On Friday, the final day of the conference, Thunberg was scheduled to join a strike by Swiss schoolchildren at Davos, The Guardian reports. Last Wednesday evening, she and a group of climate scientists camped on a mountain slope in -18°C temperatures.
“As she travelled down Davos’s funicular railway from the Arctic Base Camp—while more than 30,000 students were striking in Belgium—Thunberg said the rapid growth of her movement was ‘incredible’,” The Guardian states.
“There have been climate strikes, involving students and also adults, on every continent except Antarctica. It has involved tens of thousands of children,” Thunberg said. Her weekly school strike at the Swedish parliament, which began as a solo effort, now brings together hundreds of people.
“This Friday I can’t be there,” she told The Guardian’s Damian Carrington. “So I will have to do it here in Davos and send a message that this is the only thing that matters.”
Carrington writes that “missing gym class, geography, and religion each Friday is something of a sacrifice for Thunberg, who says she loves school and can’t pick a favourite subject.” Her climate work has also forced her to give up her hobbies, from theatre, song, and dance to horseback riding. But she said the work is more important, adding that parents should be supportive if their children want to join the Friday strike.
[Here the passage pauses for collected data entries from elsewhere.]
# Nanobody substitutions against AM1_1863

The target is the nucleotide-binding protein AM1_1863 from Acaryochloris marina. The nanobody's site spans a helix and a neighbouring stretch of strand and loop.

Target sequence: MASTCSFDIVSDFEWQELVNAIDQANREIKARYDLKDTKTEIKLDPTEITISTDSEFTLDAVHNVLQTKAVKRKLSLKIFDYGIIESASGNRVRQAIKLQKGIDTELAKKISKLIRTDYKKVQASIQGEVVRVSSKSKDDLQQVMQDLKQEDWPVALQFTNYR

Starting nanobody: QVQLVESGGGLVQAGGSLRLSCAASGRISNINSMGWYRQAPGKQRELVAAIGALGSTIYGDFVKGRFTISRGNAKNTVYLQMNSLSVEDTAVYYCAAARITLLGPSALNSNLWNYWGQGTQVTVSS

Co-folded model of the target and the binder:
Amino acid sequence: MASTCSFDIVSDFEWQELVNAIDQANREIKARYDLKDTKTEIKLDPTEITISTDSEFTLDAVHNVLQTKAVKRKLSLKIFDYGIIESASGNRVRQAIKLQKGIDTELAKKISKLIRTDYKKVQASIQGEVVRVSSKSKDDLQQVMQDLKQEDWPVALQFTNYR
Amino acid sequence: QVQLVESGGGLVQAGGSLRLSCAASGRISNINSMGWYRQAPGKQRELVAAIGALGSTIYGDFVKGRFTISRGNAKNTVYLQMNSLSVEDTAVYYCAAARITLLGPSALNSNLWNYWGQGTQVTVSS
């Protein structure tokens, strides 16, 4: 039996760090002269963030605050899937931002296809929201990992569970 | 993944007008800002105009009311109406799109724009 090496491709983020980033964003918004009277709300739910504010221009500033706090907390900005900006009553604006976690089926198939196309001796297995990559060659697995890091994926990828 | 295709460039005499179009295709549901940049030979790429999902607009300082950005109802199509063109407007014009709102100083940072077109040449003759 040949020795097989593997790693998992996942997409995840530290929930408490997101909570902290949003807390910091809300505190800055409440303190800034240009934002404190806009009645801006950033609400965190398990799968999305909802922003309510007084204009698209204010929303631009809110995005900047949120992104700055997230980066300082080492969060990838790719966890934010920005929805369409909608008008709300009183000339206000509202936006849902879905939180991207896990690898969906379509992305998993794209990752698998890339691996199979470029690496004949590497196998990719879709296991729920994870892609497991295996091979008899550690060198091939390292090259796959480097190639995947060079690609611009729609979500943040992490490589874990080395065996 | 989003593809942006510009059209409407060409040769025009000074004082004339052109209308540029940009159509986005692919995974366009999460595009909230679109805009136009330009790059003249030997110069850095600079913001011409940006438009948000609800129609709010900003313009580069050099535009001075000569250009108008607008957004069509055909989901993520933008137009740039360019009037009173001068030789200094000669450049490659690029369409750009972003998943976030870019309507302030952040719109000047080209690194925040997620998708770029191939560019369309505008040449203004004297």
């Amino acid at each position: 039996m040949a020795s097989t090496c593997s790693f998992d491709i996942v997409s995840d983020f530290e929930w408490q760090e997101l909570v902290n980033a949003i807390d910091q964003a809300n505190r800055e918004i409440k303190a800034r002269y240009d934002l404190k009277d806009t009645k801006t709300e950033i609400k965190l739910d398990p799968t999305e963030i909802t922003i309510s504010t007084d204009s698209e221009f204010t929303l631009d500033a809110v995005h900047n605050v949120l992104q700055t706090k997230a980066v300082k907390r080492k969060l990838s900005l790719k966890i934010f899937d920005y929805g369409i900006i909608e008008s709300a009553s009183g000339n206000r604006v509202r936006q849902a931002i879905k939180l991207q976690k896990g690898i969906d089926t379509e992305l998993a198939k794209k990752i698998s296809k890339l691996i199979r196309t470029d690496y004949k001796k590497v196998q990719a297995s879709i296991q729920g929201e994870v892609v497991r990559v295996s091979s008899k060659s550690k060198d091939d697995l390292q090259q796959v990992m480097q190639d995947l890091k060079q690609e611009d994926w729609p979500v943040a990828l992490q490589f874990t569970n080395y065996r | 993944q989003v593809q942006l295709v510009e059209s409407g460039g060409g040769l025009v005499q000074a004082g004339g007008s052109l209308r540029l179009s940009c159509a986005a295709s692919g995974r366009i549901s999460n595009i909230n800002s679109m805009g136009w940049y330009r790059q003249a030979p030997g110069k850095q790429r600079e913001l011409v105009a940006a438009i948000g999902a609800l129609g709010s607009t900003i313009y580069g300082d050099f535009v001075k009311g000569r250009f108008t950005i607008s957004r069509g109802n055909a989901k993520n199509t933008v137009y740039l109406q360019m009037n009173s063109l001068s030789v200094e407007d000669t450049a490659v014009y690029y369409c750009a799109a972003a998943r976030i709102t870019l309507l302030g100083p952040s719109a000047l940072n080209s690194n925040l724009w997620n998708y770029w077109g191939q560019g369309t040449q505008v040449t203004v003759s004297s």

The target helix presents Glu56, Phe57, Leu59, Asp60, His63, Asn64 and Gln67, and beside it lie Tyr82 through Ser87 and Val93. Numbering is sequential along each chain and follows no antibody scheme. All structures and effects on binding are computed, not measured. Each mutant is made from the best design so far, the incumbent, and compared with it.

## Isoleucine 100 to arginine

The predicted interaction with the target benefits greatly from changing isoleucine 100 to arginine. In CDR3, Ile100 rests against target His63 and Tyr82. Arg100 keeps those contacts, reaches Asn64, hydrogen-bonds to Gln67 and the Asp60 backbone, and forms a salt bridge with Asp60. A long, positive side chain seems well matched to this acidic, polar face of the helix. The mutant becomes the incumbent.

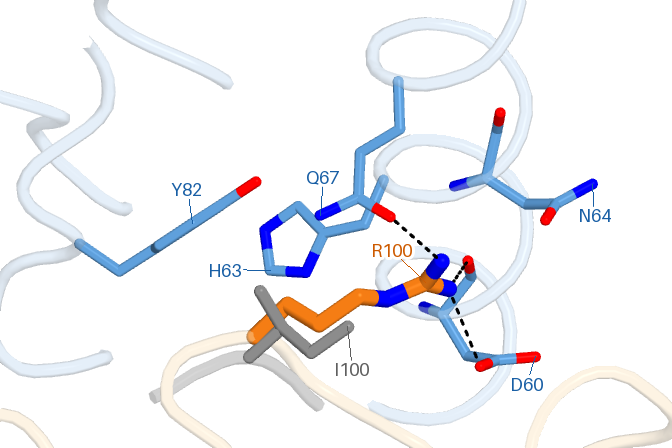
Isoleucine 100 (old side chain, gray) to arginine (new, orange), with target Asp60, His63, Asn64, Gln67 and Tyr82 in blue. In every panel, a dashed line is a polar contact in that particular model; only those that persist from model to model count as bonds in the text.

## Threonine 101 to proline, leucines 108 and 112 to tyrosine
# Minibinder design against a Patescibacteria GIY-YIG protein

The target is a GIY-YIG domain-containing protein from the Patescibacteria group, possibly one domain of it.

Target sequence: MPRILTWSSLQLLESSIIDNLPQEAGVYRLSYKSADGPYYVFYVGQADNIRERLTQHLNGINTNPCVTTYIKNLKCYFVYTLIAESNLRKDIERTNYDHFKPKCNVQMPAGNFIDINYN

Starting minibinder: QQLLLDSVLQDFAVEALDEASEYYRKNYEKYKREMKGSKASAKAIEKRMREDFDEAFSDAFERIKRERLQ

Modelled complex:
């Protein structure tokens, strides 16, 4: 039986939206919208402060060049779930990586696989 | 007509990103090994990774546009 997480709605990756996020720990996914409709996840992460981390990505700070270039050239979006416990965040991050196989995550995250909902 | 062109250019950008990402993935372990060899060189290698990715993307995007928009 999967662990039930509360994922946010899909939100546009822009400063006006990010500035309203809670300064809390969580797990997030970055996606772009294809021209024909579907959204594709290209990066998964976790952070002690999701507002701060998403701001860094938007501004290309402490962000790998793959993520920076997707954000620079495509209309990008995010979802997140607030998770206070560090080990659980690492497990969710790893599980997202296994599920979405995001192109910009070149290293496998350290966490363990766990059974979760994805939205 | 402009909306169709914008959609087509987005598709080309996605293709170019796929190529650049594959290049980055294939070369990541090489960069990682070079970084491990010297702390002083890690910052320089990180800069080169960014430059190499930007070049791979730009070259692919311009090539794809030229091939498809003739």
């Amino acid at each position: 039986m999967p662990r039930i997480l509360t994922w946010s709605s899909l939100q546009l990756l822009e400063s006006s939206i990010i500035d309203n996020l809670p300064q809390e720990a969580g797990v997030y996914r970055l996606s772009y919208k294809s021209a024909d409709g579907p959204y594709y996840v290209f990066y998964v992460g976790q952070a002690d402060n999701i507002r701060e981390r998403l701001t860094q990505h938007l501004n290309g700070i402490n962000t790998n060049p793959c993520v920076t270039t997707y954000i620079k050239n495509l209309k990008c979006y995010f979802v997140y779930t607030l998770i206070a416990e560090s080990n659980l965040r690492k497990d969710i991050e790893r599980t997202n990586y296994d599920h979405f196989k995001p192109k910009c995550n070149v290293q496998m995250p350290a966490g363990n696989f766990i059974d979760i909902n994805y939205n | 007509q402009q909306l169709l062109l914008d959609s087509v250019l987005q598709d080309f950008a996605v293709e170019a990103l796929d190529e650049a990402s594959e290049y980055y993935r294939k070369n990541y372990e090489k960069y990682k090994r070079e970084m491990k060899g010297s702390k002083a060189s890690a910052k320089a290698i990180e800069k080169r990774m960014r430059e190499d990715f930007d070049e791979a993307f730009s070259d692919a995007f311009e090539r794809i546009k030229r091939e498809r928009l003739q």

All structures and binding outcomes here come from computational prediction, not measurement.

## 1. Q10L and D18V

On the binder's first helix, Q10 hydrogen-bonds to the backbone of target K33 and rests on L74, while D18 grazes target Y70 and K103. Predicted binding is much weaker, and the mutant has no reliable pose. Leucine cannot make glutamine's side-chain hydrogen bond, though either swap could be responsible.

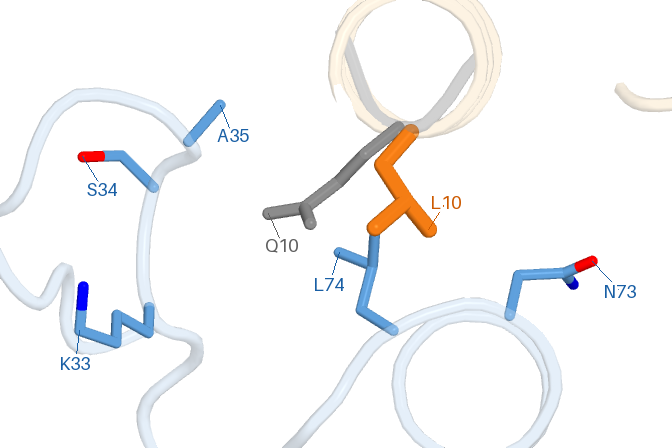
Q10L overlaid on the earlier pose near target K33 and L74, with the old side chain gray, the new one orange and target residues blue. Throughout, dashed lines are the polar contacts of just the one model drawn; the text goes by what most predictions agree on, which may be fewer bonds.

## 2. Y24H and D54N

“Everyone keeps saying that the young people should be more active, and they’re so lazy, but once we do something we get criticized,” she said.
“We need to hold the older generations accountable for the mess they have created, and expect us to live with. It is not fair that we have to pay for what they have caused.”
Thunberg, who has been diagnosed with Asperger’s, told Carrington the condition helps her see the climate crisis more clearly.
“My brain works a bit different and so I see things in black and white,” she said. “Either we start a chain reaction with events beyond our control, or we don’t. Either we stop the emissions or we don’t. There are no grey areas when it comes to survival.”